Setting Up Your Python Environment
A modern Python development setup involves three key components: the Python interpreter itself, a code editor, and a tool to manage project-specific dependencies. For this tutorial, we'll discuss how to set up Visual Studio Code (VS Code) as our editor and uv for environment and package management.
Installing VS Code:
You can download and install VS Code from the official website.
Installing uv:
uv is installed via a platform-specific command. Execute the appropriate command in your terminal.
Windows:
powershell -ExecutionPolicy ByPass -c "irm https://astral.sh/uv/install.ps1 | iex"macOS / Linux:
curl -LsSf https://astral.sh/uv/install.sh | sh
After installation, restart your terminal session and verify the installation by checking the version:
uv --version
Setting Up Your Coding Environment:
In order to set up your coding environment, VS Code and uv are all we need. To set up your coding environment, follow these steps:
Open VS Code In Your Project Directory
Create a new directory for your project and navigate to it in your terminal. Then open the directory in VS Code by running code ..

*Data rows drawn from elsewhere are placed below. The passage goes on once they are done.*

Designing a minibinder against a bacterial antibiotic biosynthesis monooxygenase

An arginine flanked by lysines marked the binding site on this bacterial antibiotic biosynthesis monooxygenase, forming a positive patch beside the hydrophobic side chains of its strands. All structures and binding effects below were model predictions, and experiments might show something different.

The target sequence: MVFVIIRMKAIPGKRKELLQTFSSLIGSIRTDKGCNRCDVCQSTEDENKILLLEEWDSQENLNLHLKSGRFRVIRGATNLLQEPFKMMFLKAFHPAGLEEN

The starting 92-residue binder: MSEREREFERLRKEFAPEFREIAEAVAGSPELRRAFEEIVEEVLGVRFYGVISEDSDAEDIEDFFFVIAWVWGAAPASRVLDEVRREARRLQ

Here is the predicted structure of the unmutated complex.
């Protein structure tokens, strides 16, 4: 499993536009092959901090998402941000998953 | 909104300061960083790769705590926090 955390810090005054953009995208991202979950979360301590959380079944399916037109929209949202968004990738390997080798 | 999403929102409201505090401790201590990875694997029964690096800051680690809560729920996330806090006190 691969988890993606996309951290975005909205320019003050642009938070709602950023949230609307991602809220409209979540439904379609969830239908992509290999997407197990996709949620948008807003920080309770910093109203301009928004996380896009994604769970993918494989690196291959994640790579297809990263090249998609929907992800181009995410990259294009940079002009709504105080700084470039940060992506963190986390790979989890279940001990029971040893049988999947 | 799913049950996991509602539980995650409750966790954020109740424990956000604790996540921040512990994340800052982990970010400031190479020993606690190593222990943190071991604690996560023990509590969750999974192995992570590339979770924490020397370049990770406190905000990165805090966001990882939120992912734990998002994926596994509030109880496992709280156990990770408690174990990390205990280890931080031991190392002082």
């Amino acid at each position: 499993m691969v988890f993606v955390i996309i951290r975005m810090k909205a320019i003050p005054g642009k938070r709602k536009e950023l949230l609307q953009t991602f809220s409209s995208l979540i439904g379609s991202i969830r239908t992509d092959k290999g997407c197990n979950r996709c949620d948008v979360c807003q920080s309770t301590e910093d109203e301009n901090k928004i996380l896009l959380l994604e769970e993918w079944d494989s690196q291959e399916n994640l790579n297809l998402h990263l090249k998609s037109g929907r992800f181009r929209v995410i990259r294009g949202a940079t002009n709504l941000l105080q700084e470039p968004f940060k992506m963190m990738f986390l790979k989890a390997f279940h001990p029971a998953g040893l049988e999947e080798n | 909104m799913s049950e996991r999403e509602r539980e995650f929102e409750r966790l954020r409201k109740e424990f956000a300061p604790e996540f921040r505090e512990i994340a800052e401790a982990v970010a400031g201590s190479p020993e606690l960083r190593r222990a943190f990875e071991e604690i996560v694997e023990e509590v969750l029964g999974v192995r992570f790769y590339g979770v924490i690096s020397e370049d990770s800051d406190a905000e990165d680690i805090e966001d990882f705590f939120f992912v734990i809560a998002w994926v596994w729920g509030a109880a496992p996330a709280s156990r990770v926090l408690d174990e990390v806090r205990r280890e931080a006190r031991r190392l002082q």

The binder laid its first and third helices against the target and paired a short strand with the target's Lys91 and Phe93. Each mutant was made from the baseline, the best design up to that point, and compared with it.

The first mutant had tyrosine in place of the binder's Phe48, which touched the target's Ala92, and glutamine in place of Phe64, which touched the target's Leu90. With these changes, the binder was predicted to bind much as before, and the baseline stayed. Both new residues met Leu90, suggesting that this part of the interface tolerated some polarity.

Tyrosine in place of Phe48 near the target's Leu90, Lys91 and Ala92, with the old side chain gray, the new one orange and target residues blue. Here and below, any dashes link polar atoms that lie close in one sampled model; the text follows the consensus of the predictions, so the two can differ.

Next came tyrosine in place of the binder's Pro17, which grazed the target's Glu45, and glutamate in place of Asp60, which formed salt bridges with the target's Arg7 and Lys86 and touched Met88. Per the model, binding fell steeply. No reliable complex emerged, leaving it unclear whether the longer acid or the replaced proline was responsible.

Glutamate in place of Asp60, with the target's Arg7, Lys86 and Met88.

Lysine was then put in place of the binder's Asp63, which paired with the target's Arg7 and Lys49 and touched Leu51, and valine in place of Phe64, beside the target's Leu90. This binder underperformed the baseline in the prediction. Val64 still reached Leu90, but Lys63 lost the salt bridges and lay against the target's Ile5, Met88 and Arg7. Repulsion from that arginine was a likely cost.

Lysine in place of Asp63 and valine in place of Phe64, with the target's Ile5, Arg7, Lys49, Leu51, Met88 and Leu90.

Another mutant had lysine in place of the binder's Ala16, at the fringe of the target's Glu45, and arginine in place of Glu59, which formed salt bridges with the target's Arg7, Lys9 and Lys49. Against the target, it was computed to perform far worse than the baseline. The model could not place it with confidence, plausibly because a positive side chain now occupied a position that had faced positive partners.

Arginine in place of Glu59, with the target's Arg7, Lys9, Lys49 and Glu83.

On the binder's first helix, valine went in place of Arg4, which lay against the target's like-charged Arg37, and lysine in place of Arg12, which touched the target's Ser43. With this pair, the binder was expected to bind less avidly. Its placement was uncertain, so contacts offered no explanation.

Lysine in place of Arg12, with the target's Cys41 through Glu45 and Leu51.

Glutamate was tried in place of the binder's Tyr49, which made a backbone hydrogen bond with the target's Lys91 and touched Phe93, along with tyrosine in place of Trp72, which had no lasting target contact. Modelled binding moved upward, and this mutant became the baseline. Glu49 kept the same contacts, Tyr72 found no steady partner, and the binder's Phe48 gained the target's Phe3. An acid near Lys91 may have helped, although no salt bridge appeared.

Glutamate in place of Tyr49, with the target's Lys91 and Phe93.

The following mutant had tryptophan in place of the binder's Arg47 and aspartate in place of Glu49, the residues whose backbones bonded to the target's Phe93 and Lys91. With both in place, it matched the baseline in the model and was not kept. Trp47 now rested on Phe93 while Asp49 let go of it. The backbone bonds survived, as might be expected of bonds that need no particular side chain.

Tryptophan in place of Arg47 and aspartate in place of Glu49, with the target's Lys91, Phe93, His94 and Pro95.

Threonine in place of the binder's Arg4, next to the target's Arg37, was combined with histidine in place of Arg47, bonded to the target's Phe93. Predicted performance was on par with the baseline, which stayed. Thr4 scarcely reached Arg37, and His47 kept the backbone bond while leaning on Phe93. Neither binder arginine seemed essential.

Create a Virtual Environment
Create a virtual environment and set it as the default interpreter for VS Code. You can do this from VS Code by navigating to the terminal and running uv venv. This will download and install the latest version of python and will create a .venv directory in your project directory with the virtual environment. If you would like to use a specific version of Python, you can use the --python flag. For example, to use Python 3.12, you would run uv venv --python 3.12. To select the interpreter, open the command palette in VS Code by pressing Ctrl+Shift+P and typing Python: Select Interpreter. Then select the interpreter located in the .venv/Scripts (or .venv/bin) directory.

Run Some Code
Run some code to verify that the virtual environment is working. First create a file called hello_world.py and add the following code:
print("Hello, World!")
Then press the play button in the top right of the editor or press Ctrl+Alt+N to run the code.

Now You're Set!
You can now create and run Python files in your project directory.